WHAT YOU NEED TO DO:
Give the data below again exactly as written, without its pictures.

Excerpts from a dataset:
————

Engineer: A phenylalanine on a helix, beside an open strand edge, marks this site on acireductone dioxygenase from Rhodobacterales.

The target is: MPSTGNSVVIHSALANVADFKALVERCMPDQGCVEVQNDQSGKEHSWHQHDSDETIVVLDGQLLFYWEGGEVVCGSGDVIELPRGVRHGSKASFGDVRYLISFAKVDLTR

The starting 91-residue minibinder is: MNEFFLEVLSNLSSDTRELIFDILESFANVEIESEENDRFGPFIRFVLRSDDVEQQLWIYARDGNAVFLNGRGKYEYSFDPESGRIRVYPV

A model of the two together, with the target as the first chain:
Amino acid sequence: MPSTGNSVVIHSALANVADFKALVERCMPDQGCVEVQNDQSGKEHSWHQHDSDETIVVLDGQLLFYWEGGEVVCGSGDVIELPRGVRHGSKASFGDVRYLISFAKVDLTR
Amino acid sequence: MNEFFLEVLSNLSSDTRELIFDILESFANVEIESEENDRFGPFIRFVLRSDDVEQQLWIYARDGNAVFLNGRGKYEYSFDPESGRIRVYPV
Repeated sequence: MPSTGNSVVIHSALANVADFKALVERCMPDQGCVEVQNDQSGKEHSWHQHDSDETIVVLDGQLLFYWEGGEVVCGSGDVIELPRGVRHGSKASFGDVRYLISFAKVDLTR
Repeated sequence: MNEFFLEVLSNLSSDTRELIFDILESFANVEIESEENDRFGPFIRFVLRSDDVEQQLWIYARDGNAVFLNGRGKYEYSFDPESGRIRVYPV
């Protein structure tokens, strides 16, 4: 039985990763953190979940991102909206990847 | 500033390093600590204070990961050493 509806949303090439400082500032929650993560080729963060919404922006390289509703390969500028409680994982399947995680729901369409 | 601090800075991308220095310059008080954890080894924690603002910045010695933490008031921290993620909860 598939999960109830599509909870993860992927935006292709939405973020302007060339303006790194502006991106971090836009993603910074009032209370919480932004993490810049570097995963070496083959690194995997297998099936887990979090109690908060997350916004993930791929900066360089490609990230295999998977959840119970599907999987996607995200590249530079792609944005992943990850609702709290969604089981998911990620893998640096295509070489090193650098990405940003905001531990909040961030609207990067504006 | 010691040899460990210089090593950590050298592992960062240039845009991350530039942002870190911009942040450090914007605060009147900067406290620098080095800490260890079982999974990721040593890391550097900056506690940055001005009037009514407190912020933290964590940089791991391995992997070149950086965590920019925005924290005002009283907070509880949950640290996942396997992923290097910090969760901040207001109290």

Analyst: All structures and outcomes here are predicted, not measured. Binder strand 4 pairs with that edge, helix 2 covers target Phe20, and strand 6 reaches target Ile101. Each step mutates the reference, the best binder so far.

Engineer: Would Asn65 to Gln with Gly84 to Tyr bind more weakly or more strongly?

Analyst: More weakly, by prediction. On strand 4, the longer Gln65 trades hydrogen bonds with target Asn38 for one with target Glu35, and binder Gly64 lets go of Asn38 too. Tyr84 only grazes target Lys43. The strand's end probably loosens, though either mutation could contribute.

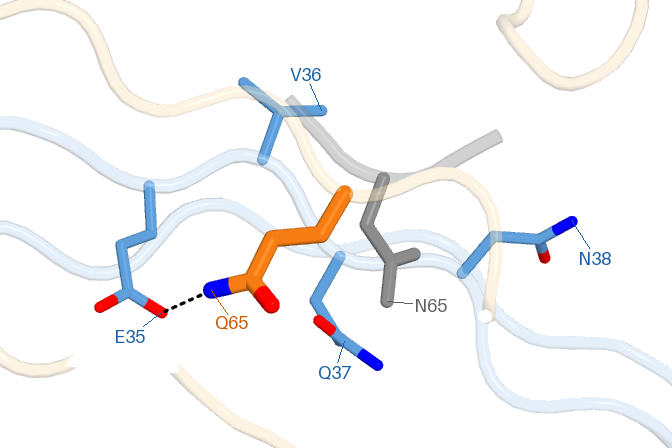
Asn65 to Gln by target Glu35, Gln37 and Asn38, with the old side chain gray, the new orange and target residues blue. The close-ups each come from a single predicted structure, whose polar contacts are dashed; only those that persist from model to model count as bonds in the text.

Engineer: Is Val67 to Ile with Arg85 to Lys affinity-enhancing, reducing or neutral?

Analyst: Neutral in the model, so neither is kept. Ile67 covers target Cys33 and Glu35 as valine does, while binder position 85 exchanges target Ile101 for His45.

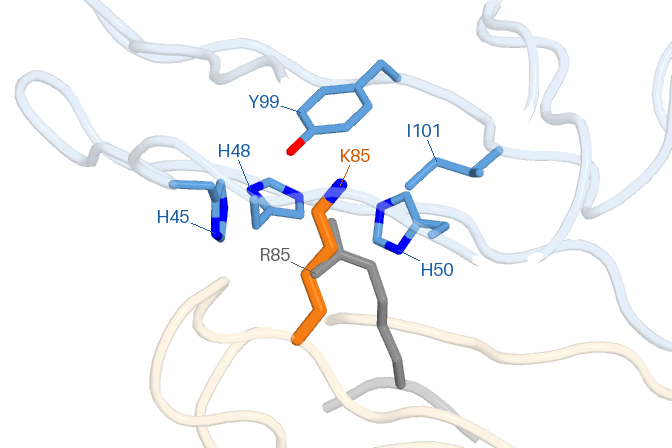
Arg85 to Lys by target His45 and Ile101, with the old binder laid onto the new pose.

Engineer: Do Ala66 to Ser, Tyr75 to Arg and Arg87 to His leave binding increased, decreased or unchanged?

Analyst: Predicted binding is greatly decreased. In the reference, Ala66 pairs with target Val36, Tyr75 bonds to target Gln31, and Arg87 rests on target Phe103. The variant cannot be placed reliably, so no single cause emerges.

————

SOLUTION FOR THIS TASK:
Engineer: A phenylalanine on a helix, beside an open strand edge, marks this site on acireductone dioxygenase from Rhodobacterales.

The target is: MPSTGNSVVIHSALANVADFKALVERCMPDQGCVEVQNDQSGKEHSWHQHDSDETIVVLDGQLLFYWEGGEVVCGSGDVIELPRGVRHGSKASFGDVRYLISFAKVDLTR

The starting 91-residue minibinder is: MNEFFLEVLSNLSSDTRELIFDILESFANVEIESEENDRFGPFIRFVLRSDDVEQQLWIYARDGNAVFLNGRGKYEYSFDPESGRIRVYPV

A model of the two together, with the target as the first chain:
Amino acid sequence: MPSTGNSVVIHSALANVADFKALVERCMPDQGCVEVQNDQSGKEHSWHQHDSDETIVVLDGQLLFYWEGGEVVCGSGDVIELPRGVRHGSKASFGDVRYLISFAKVDLTR
Amino acid sequence: MNEFFLEVLSNLSSDTRELIFDILESFANVEIESEENDRFGPFIRFVLRSDDVEQQLWIYARDGNAVFLNGRGKYEYSFDPESGRIRVYPV
Repeated sequence: MPSTGNSVVIHSALANVADFKALVERCMPDQGCVEVQNDQSGKEHSWHQHDSDETIVVLDGQLLFYWEGGEVVCGSGDVIELPRGVRHGSKASFGDVRYLISFAKVDLTR
Repeated sequence: MNEFFLEVLSNLSSDTRELIFDILESFANVEIESEENDRFGPFIRFVLRSDDVEQQLWIYARDGNAVFLNGRGKYEYSFDPESGRIRVYPV
């Protein structure tokens, strides 16, 4: 039985990763953190979940991102909206990847 | 500033390093600590204070990961050493 509806949303090439400082500032929650993560080729963060919404922006390289509703390969500028409680994982399947995680729901369409 | 601090800075991308220095310059008080954890080894924690603002910045010695933490008031921290993620909860 598939999960109830599509909870993860992927935006292709939405973020302007060339303006790194502006991106971090836009993603910074009032209370919480932004993490810049570097995963070496083959690194995997297998099936887990979090109690908060997350916004993930791929900066360089490609990230295999998977959840119970599907999987996607995200590249530079792609944005992943990850609702709290969604089981998911990620893998640096295509070489090193650098990405940003905001531990909040961030609207990067504006 | 010691040899460990210089090593950590050298592992960062240039845009991350530039942002870190911009942040450090914007605060009147900067406290620098080095800490260890079982999974990721040593890391550097900056506690940055001005009037009514407190912020933290964590940089791991391995992997070149950086965590920019925005924290005002009283907070509880949950640290996942396997992923290097910090969760901040207001109290």

Analyst: All structures and outcomes here are predicted, not measured. Binder strand 4 pairs with that edge, helix 2 covers target Phe20, and strand 6 reaches target Ile101. Each step mutates the reference, the best binder so far.

Engineer: Would Asn65 to Gln with Gly84 to Tyr bind more weakly or more strongly?

Analyst: More weakly, by prediction. On strand 4, the longer Gln65 trades hydrogen bonds with target Asn38 for one with target Glu35, and binder Gly64 lets go of Asn38 too. Tyr84 only grazes target Lys43. The strand's end probably loosens, though either mutation could contribute.

Asn65 to Gln by target Glu35, Gln37 and Asn38, with the old side chain gray, the new orange and target residues blue. The close-ups each come from a single predicted structure, whose polar contacts are dashed; only those that persist from model to model count as bonds in the text.

Engineer: Is Val67 to Ile with Arg85 to Lys affinity-enhancing, reducing or neutral?

Analyst: Neutral in the model, so neither is kept. Ile67 covers target Cys33 and Glu35 as valine does, while binder position 85 exchanges target Ile101 for His45.

Arg85 to Lys by target His45 and Ile101, with the old binder laid onto the new pose.

Engineer: Do Ala66 to Ser, Tyr75 to Arg and Arg87 to His leave binding increased, decreased or unchanged?

Analyst: Predicted binding is greatly decreased. In the reference, Ala66 pairs with target Val36, Tyr75 bonds to target Gln31, and Arg87 rests on target Phe103. The variant cannot be placed reliably, so no single cause emerges.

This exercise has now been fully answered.